| TASK BRIEF |
Only the lines below from the one containing "In CDR2, Arg57" through the one containing "Arg50 in CDR2" belong in the answer, set down exactly, with the pictures left out.

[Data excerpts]
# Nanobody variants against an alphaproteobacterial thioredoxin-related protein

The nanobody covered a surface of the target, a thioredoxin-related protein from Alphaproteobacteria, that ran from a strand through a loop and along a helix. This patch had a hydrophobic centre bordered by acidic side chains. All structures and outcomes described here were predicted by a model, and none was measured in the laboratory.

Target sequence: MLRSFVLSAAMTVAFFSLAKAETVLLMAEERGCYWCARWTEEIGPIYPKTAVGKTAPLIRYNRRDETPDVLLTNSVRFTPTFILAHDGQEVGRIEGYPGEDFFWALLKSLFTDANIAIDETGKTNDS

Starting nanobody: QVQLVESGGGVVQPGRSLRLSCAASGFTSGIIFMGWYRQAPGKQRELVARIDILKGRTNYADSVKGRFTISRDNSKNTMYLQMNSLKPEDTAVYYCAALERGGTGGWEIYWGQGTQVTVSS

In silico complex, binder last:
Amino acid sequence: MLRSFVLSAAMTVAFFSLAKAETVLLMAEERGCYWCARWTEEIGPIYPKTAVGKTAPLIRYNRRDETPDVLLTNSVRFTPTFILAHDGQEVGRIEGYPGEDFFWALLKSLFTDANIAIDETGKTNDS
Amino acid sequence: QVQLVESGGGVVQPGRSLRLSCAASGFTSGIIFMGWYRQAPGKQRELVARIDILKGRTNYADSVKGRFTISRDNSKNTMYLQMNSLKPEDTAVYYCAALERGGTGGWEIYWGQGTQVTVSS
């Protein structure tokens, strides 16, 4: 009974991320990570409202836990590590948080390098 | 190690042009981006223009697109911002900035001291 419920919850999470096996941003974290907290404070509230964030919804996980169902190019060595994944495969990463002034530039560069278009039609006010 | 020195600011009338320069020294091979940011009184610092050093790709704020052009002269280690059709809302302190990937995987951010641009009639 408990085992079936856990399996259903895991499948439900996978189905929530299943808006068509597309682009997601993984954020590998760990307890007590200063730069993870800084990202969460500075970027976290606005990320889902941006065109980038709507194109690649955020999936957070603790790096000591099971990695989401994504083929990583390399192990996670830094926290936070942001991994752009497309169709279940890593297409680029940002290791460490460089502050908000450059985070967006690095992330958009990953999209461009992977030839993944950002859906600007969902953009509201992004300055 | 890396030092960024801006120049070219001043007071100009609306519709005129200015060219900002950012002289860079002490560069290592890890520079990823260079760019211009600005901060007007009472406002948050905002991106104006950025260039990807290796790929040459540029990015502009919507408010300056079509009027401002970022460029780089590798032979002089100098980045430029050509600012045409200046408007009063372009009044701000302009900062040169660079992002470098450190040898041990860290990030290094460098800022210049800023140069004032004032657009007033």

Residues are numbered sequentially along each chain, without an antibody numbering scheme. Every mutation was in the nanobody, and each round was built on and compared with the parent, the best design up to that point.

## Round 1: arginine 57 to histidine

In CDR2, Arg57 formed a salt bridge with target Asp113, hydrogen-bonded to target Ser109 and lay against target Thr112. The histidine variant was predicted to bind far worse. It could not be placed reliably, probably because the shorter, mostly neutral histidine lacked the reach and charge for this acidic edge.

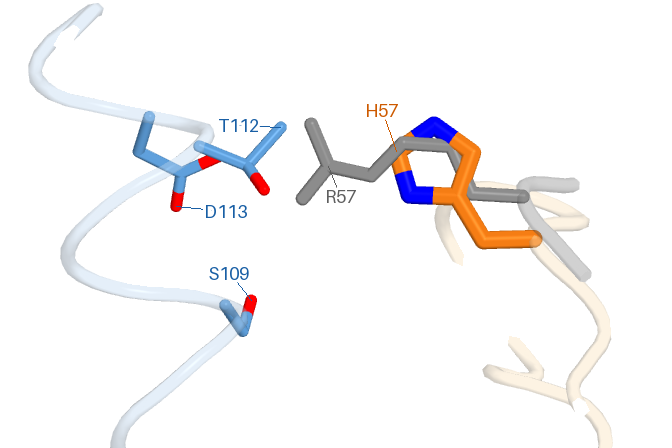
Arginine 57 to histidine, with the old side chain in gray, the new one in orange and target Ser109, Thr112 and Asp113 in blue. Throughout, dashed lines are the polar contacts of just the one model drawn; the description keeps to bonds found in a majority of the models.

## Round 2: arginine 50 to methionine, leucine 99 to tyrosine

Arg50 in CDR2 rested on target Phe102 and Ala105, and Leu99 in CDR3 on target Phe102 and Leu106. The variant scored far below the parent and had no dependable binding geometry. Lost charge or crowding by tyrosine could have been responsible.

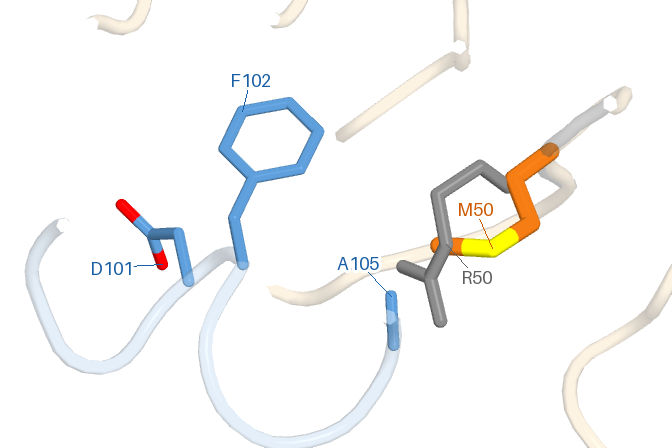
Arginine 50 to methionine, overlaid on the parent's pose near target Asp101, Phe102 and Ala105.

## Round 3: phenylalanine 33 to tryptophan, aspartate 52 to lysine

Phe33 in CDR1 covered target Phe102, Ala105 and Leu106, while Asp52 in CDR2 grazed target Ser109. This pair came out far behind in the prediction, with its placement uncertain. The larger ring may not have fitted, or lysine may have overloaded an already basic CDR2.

| EXERCISE SOLUTION |
In CDR2, Arg57 formed a salt bridge with target Asp113, hydrogen-bonded to target Ser109 and lay against target Thr112. The histidine variant was predicted to bind far worse. It could not be placed reliably, probably because the shorter, mostly neutral histidine lacked the reach and charge for this acidic edge.

Arginine 57 to histidine, with the old side chain in gray, the new one in orange and target Ser109, Thr112 and Asp113 in blue. Throughout, dashed lines are the polar contacts of just the one model drawn; the description keeps to bonds found in a majority of the models.

## Round 2: arginine 50 to methionine, leucine 99 to tyrosine

Arg50 in CDR2 rested on target Phe102 and Ala105, and Leu99 in CDR3 on target Phe102 and Leu106. The variant scored far below the parent and had no dependable binding geometry. Lost charge or crowding by tyrosine could have been responsible.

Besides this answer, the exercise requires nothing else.